[Records excerpted from a collection]

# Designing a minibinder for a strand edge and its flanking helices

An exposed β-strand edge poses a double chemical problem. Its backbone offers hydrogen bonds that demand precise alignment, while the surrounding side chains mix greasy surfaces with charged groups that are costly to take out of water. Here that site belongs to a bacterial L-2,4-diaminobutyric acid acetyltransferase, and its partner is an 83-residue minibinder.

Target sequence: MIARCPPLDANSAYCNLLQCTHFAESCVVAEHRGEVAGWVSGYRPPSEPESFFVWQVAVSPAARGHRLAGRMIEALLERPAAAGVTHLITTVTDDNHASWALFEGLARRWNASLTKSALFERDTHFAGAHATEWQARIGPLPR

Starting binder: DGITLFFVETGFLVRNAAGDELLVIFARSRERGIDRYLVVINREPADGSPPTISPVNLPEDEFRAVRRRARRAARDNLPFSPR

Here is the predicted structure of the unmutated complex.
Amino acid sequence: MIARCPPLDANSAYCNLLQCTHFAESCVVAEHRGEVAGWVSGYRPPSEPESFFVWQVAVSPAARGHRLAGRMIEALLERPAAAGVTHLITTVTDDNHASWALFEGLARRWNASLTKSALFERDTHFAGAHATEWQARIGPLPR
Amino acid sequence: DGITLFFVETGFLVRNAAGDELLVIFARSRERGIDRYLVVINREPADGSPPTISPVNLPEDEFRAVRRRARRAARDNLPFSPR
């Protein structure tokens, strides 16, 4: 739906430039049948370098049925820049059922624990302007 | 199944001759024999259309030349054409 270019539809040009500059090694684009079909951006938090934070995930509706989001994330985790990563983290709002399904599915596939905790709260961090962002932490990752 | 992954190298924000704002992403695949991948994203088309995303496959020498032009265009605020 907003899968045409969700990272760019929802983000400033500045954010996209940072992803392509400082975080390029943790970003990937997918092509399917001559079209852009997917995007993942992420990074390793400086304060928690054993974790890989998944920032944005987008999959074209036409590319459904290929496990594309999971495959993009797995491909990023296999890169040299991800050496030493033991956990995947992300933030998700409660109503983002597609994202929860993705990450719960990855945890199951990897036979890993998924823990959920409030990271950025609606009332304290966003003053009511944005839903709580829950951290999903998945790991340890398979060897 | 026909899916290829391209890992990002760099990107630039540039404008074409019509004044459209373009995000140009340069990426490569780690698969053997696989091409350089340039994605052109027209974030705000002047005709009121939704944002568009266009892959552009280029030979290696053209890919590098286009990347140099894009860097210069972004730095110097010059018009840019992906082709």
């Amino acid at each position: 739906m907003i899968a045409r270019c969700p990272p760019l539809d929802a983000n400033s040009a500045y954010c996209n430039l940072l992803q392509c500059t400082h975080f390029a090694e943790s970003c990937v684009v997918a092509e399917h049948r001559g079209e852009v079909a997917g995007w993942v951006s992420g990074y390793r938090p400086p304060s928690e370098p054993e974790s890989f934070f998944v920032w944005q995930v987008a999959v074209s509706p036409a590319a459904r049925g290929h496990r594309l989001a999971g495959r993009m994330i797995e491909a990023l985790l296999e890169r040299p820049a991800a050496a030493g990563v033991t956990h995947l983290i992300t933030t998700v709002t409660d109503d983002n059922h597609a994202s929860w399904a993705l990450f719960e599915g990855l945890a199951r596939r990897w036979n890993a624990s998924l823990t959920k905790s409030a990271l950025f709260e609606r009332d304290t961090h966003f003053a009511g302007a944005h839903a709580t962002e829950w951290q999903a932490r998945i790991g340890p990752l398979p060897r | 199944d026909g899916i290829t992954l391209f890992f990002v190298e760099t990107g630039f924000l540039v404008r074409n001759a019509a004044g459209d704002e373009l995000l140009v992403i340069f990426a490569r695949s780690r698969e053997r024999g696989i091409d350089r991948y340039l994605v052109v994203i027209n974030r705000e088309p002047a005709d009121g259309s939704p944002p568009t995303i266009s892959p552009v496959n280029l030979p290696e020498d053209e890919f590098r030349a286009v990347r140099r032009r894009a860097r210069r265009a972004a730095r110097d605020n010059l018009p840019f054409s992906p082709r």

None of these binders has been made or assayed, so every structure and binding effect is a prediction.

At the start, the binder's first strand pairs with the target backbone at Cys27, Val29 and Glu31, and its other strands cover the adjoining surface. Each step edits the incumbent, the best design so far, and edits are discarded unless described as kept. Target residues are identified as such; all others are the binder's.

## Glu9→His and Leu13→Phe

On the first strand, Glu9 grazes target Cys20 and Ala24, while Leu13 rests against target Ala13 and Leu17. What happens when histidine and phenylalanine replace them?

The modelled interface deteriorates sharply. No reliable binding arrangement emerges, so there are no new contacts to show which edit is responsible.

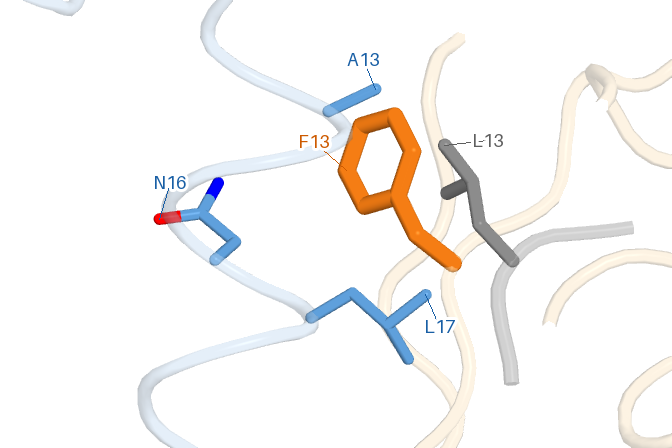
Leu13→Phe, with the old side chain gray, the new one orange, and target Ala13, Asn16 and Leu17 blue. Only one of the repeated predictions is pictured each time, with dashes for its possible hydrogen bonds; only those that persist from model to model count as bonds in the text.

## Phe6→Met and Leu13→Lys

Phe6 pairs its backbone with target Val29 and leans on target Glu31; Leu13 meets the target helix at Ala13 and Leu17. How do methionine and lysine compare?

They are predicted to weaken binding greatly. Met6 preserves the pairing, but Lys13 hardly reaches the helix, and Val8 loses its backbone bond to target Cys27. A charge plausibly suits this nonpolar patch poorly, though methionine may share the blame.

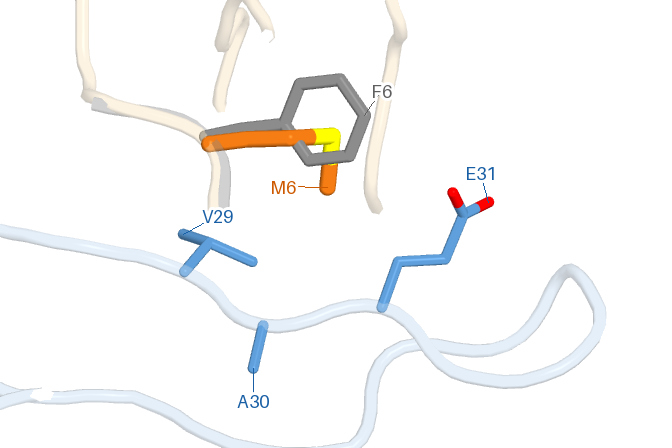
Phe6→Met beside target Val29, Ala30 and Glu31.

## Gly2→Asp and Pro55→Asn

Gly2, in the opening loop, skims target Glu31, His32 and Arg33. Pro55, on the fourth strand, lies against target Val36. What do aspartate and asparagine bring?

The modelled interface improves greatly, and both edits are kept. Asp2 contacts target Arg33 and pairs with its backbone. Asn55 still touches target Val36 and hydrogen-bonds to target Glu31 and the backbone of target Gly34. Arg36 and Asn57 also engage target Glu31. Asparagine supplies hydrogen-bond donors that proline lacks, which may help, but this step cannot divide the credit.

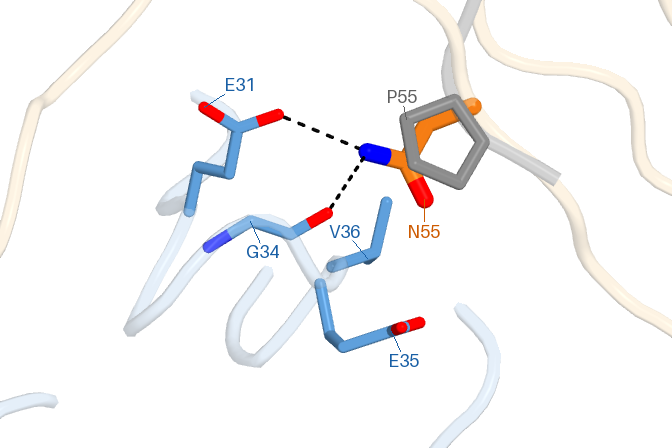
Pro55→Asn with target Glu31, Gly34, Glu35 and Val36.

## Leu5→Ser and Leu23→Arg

Work item: Copy every line above exactly, leaving no picture in the copy.

Task answer:
# Designing a minibinder for a strand edge and its flanking helices

An exposed β-strand edge poses a double chemical problem. Its backbone offers hydrogen bonds that demand precise alignment, while the surrounding side chains mix greasy surfaces with charged groups that are costly to take out of water. Here that site belongs to a bacterial L-2,4-diaminobutyric acid acetyltransferase, and its partner is an 83-residue minibinder.

Target sequence: MIARCPPLDANSAYCNLLQCTHFAESCVVAEHRGEVAGWVSGYRPPSEPESFFVWQVAVSPAARGHRLAGRMIEALLERPAAAGVTHLITTVTDDNHASWALFEGLARRWNASLTKSALFERDTHFAGAHATEWQARIGPLPR

Starting binder: DGITLFFVETGFLVRNAAGDELLVIFARSRERGIDRYLVVINREPADGSPPTISPVNLPEDEFRAVRRRARRAARDNLPFSPR

Here is the predicted structure of the unmutated complex.
Amino acid sequence: MIARCPPLDANSAYCNLLQCTHFAESCVVAEHRGEVAGWVSGYRPPSEPESFFVWQVAVSPAARGHRLAGRMIEALLERPAAAGVTHLITTVTDDNHASWALFEGLARRWNASLTKSALFERDTHFAGAHATEWQARIGPLPR
Amino acid sequence: DGITLFFVETGFLVRNAAGDELLVIFARSRERGIDRYLVVINREPADGSPPTISPVNLPEDEFRAVRRRARRAARDNLPFSPR
């Protein structure tokens, strides 16, 4: 739906430039049948370098049925820049059922624990302007 | 199944001759024999259309030349054409 270019539809040009500059090694684009079909951006938090934070995930509706989001994330985790990563983290709002399904599915596939905790709260961090962002932490990752 | 992954190298924000704002992403695949991948994203088309995303496959020498032009265009605020 907003899968045409969700990272760019929802983000400033500045954010996209940072992803392509400082975080390029943790970003990937997918092509399917001559079209852009997917995007993942992420990074390793400086304060928690054993974790890989998944920032944005987008999959074209036409590319459904290929496990594309999971495959993009797995491909990023296999890169040299991800050496030493033991956990995947992300933030998700409660109503983002597609994202929860993705990450719960990855945890199951990897036979890993998924823990959920409030990271950025609606009332304290966003003053009511944005839903709580829950951290999903998945790991340890398979060897 | 026909899916290829391209890992990002760099990107630039540039404008074409019509004044459209373009995000140009340069990426490569780690698969053997696989091409350089340039994605052109027209974030705000002047005709009121939704944002568009266009892959552009280029030979290696053209890919590098286009990347140099894009860097210069972004730095110097010059018009840019992906082709």
């Amino acid at each position: 739906m907003i899968a045409r270019c969700p990272p760019l539809d929802a983000n400033s040009a500045y954010c996209n430039l940072l992803q392509c500059t400082h975080f390029a090694e943790s970003c990937v684009v997918a092509e399917h049948r001559g079209e852009v079909a997917g995007w993942v951006s992420g990074y390793r938090p400086p304060s928690e370098p054993e974790s890989f934070f998944v920032w944005q995930v987008a999959v074209s509706p036409a590319a459904r049925g290929h496990r594309l989001a999971g495959r993009m994330i797995e491909a990023l985790l296999e890169r040299p820049a991800a050496a030493g990563v033991t956990h995947l983290i992300t933030t998700v709002t409660d109503d983002n059922h597609a994202s929860w399904a993705l990450f719960e599915g990855l945890a199951r596939r990897w036979n890993a624990s998924l823990t959920k905790s409030a990271l950025f709260e609606r009332d304290t961090h966003f003053a009511g302007a944005h839903a709580t962002e829950w951290q999903a932490r998945i790991g340890p990752l398979p060897r | 199944d026909g899916i290829t992954l391209f890992f990002v190298e760099t990107g630039f924000l540039v404008r074409n001759a019509a004044g459209d704002e373009l995000l140009v992403i340069f990426a490569r695949s780690r698969e053997r024999g696989i091409d350089r991948y340039l994605v052109v994203i027209n974030r705000e088309p002047a005709d009121g259309s939704p944002p568009t995303i266009s892959p552009v496959n280029l030979p290696e020498d053209e890919f590098r030349a286009v990347r140099r032009r894009a860097r210069r265009a972004a730095r110097d605020n010059l018009p840019f054409s992906p082709r």

None of these binders has been made or assayed, so every structure and binding effect is a prediction.

At the start, the binder's first strand pairs with the target backbone at Cys27, Val29 and Glu31, and its other strands cover the adjoining surface. Each step edits the incumbent, the best design so far, and edits are discarded unless described as kept. Target residues are identified as such; all others are the binder's.

## Glu9→His and Leu13→Phe

On the first strand, Glu9 grazes target Cys20 and Ala24, while Leu13 rests against target Ala13 and Leu17. What happens when histidine and phenylalanine replace them?

The modelled interface deteriorates sharply. No reliable binding arrangement emerges, so there are no new contacts to show which edit is responsible.

Leu13→Phe, with the old side chain gray, the new one orange, and target Ala13, Asn16 and Leu17 blue. Only one of the repeated predictions is pictured each time, with dashes for its possible hydrogen bonds; only those that persist from model to model count as bonds in the text.

## Phe6→Met and Leu13→Lys

Phe6 pairs its backbone with target Val29 and leans on target Glu31; Leu13 meets the target helix at Ala13 and Leu17. How do methionine and lysine compare?

They are predicted to weaken binding greatly. Met6 preserves the pairing, but Lys13 hardly reaches the helix, and Val8 loses its backbone bond to target Cys27. A charge plausibly suits this nonpolar patch poorly, though methionine may share the blame.

Phe6→Met beside target Val29, Ala30 and Glu31.

## Gly2→Asp and Pro55→Asn

Gly2, in the opening loop, skims target Glu31, His32 and Arg33. Pro55, on the fourth strand, lies against target Val36. What do aspartate and asparagine bring?

The modelled interface improves greatly, and both edits are kept. Asp2 contacts target Arg33 and pairs with its backbone. Asn55 still touches target Val36 and hydrogen-bonds to target Glu31 and the backbone of target Gly34. Arg36 and Asn57 also engage target Glu31. Asparagine supplies hydrogen-bond donors that proline lacks, which may help, but this step cannot divide the credit.

Pro55→Asn with target Glu31, Gly34, Glu35 and Val36.

## Leu5→Ser and Leu23→Arg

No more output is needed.